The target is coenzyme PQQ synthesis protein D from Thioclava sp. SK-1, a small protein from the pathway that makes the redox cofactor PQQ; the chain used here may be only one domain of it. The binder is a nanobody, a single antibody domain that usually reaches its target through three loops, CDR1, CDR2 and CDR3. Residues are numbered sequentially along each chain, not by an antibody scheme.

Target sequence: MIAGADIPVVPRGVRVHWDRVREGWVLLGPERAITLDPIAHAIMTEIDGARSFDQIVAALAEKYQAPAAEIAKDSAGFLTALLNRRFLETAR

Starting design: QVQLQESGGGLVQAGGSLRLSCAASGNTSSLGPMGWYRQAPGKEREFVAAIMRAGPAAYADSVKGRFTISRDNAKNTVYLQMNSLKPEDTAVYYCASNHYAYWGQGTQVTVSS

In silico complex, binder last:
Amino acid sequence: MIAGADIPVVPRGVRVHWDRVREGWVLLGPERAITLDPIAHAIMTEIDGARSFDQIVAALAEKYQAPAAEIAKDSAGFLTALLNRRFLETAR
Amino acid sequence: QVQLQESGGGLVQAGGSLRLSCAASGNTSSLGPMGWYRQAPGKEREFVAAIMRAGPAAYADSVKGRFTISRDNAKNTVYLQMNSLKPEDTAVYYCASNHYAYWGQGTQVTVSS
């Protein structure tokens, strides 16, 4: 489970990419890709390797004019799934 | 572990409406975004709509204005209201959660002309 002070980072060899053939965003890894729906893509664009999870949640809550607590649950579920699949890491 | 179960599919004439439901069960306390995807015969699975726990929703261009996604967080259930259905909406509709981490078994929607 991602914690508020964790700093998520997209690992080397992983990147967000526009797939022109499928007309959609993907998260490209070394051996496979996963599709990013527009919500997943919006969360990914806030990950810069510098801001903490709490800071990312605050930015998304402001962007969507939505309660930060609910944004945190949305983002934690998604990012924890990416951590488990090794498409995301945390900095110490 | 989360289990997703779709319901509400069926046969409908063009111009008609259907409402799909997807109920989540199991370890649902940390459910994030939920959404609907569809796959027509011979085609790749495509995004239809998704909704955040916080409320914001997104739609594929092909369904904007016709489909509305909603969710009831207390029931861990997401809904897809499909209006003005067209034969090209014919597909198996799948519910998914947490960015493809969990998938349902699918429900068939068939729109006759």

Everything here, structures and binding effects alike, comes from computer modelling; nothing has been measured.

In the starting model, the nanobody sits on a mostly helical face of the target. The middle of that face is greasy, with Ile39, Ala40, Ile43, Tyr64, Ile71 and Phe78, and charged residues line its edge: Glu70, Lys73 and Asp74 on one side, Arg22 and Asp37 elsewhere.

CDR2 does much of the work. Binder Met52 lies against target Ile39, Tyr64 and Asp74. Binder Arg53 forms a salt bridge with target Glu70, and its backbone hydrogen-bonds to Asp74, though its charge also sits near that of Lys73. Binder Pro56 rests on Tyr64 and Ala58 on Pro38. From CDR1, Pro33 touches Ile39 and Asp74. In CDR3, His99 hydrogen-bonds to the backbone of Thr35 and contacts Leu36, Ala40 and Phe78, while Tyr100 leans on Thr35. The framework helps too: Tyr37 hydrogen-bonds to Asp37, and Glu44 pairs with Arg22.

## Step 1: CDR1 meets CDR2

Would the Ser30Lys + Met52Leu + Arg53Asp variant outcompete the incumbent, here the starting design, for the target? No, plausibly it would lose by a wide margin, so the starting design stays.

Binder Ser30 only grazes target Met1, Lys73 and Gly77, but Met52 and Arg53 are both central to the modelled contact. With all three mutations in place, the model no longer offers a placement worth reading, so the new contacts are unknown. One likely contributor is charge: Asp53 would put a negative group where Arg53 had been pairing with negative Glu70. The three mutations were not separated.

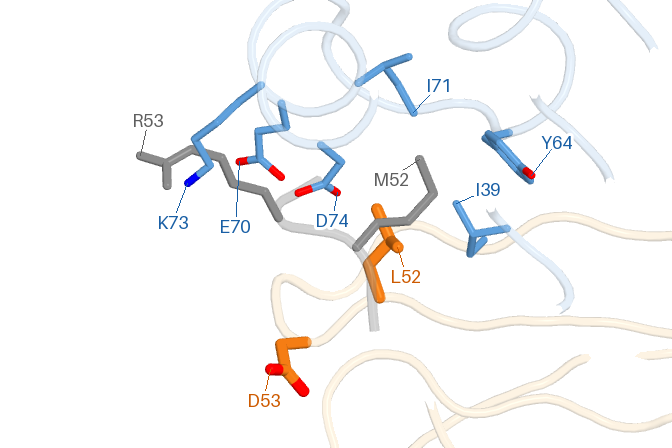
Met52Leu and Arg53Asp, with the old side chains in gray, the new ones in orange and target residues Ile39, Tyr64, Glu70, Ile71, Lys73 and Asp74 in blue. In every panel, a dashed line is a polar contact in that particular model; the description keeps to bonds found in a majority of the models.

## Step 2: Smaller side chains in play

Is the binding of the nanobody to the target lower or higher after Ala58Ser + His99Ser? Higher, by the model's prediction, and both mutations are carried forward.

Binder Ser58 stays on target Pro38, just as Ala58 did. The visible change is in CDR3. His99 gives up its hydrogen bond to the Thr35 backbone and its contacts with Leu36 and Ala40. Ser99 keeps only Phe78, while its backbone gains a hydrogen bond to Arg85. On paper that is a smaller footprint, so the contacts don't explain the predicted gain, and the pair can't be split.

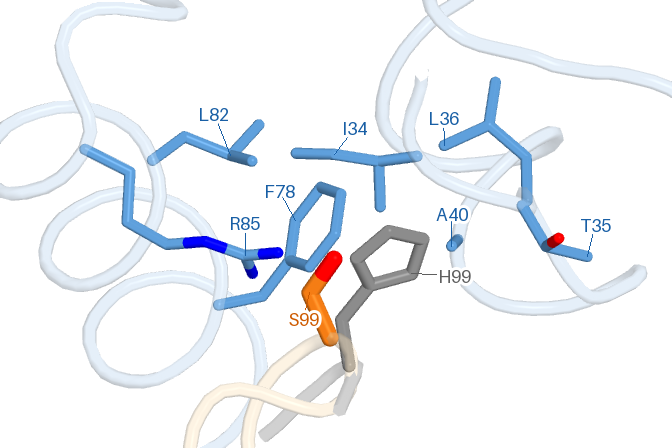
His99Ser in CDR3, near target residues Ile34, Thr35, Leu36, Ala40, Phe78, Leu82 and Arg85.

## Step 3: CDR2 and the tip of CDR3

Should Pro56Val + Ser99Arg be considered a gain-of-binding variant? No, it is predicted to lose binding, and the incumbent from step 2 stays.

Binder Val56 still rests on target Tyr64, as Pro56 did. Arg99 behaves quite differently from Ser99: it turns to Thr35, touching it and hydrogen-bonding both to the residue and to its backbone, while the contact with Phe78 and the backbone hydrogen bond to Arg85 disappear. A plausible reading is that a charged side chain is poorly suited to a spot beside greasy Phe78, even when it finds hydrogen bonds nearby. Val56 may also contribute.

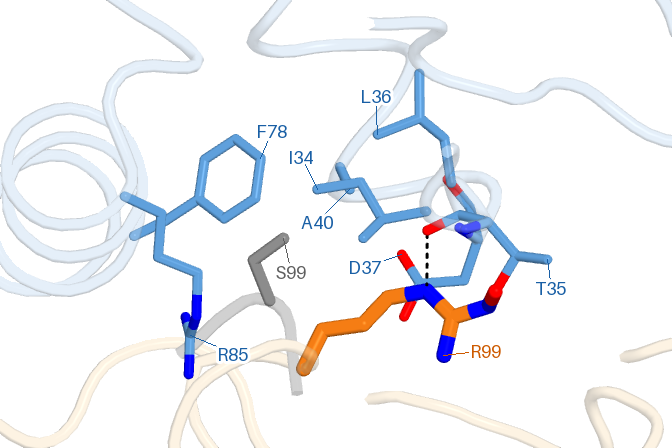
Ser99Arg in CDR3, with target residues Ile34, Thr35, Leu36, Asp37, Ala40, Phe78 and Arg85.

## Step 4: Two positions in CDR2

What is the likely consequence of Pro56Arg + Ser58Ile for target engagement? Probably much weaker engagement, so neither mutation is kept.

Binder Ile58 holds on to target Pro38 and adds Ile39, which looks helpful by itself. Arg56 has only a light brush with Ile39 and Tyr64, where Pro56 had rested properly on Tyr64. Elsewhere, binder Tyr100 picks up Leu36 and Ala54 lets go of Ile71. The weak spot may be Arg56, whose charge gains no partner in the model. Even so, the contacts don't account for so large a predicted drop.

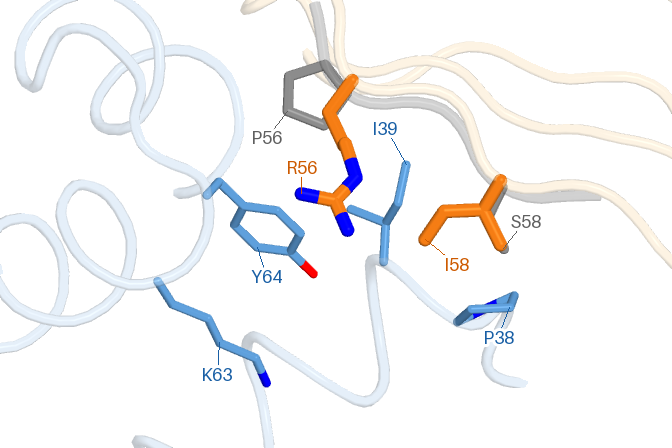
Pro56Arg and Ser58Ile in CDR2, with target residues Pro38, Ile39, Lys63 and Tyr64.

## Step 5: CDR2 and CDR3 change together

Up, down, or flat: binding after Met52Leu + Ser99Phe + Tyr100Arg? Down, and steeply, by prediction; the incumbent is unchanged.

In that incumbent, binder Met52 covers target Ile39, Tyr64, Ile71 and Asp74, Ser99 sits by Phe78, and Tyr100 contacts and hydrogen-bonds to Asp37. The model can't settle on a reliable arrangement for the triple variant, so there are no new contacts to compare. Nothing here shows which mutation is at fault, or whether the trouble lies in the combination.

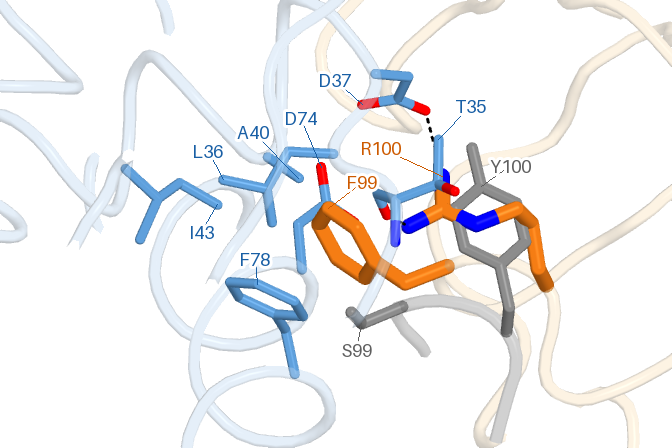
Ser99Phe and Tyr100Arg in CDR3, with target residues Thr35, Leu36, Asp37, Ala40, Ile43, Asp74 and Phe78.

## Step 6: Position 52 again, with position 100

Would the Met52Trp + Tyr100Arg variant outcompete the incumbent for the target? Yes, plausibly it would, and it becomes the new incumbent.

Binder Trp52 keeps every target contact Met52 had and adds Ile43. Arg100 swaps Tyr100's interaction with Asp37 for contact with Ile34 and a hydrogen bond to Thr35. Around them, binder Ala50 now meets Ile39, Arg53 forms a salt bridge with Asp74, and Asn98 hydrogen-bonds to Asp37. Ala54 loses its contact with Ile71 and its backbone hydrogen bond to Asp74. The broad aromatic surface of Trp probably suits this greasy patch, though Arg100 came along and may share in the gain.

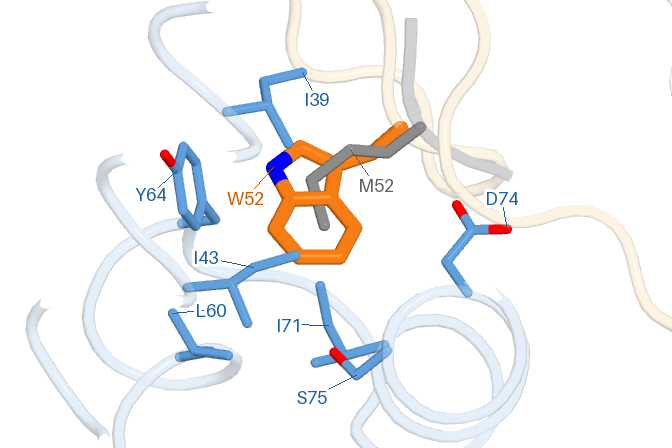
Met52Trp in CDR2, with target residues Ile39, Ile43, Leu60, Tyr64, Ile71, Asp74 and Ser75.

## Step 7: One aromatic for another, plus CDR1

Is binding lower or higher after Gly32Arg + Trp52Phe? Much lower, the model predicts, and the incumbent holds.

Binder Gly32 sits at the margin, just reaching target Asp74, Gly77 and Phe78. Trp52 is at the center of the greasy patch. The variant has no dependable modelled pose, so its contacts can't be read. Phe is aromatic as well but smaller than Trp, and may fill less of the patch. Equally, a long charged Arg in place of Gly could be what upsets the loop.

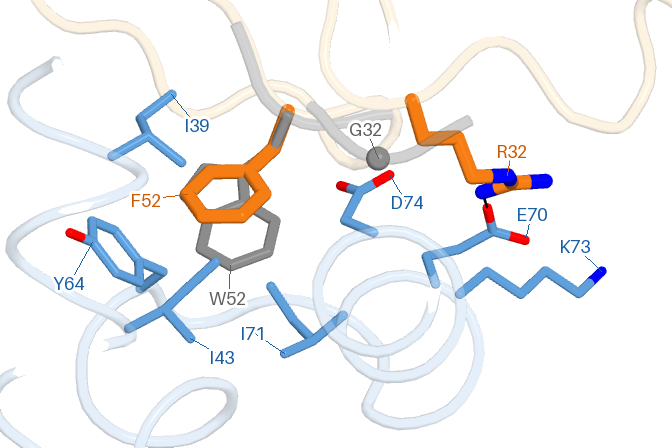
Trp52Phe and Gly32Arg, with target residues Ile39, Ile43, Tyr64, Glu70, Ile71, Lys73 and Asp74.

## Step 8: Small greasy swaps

+---+

### Exercise details
When copying from the data above, begin at the line containing "Ser99Arg in CDR3, with" and end at the line containing "Binder Trp52 keeps"; return those lines exactly and leave all pictures behind.

### Exercise output
Ser99Arg in CDR3, with target residues Ile34, Thr35, Leu36, Asp37, Ala40, Phe78 and Arg85.

## Step 4: Two positions in CDR2

What is the likely consequence of Pro56Arg + Ser58Ile for target engagement? Probably much weaker engagement, so neither mutation is kept.

Binder Ile58 holds on to target Pro38 and adds Ile39, which looks helpful by itself. Arg56 has only a light brush with Ile39 and Tyr64, where Pro56 had rested properly on Tyr64. Elsewhere, binder Tyr100 picks up Leu36 and Ala54 lets go of Ile71. The weak spot may be Arg56, whose charge gains no partner in the model. Even so, the contacts don't account for so large a predicted drop.

Pro56Arg and Ser58Ile in CDR2, with target residues Pro38, Ile39, Lys63 and Tyr64.

## Step 5: CDR2 and CDR3 change together

Up, down, or flat: binding after Met52Leu + Ser99Phe + Tyr100Arg? Down, and steeply, by prediction; the incumbent is unchanged.

In that incumbent, binder Met52 covers target Ile39, Tyr64, Ile71 and Asp74, Ser99 sits by Phe78, and Tyr100 contacts and hydrogen-bonds to Asp37. The model can't settle on a reliable arrangement for the triple variant, so there are no new contacts to compare. Nothing here shows which mutation is at fault, or whether the trouble lies in the combination.

Ser99Phe and Tyr100Arg in CDR3, with target residues Thr35, Leu36, Asp37, Ala40, Ile43, Asp74 and Phe78.

## Step 6: Position 52 again, with position 100

Would the Met52Trp + Tyr100Arg variant outcompete the incumbent for the target? Yes, plausibly it would, and it becomes the new incumbent.

Binder Trp52 keeps every target contact Met52 had and adds Ile43. Arg100 swaps Tyr100's interaction with Asp37 for contact with Ile34 and a hydrogen bond to Thr35. Around them, binder Ala50 now meets Ile39, Arg53 forms a salt bridge with Asp74, and Asn98 hydrogen-bonds to Asp37. Ala54 loses its contact with Ile71 and its backbone hydrogen bond to Asp74. The broad aromatic surface of Trp probably suits this greasy patch, though Arg100 came along and may share in the gain.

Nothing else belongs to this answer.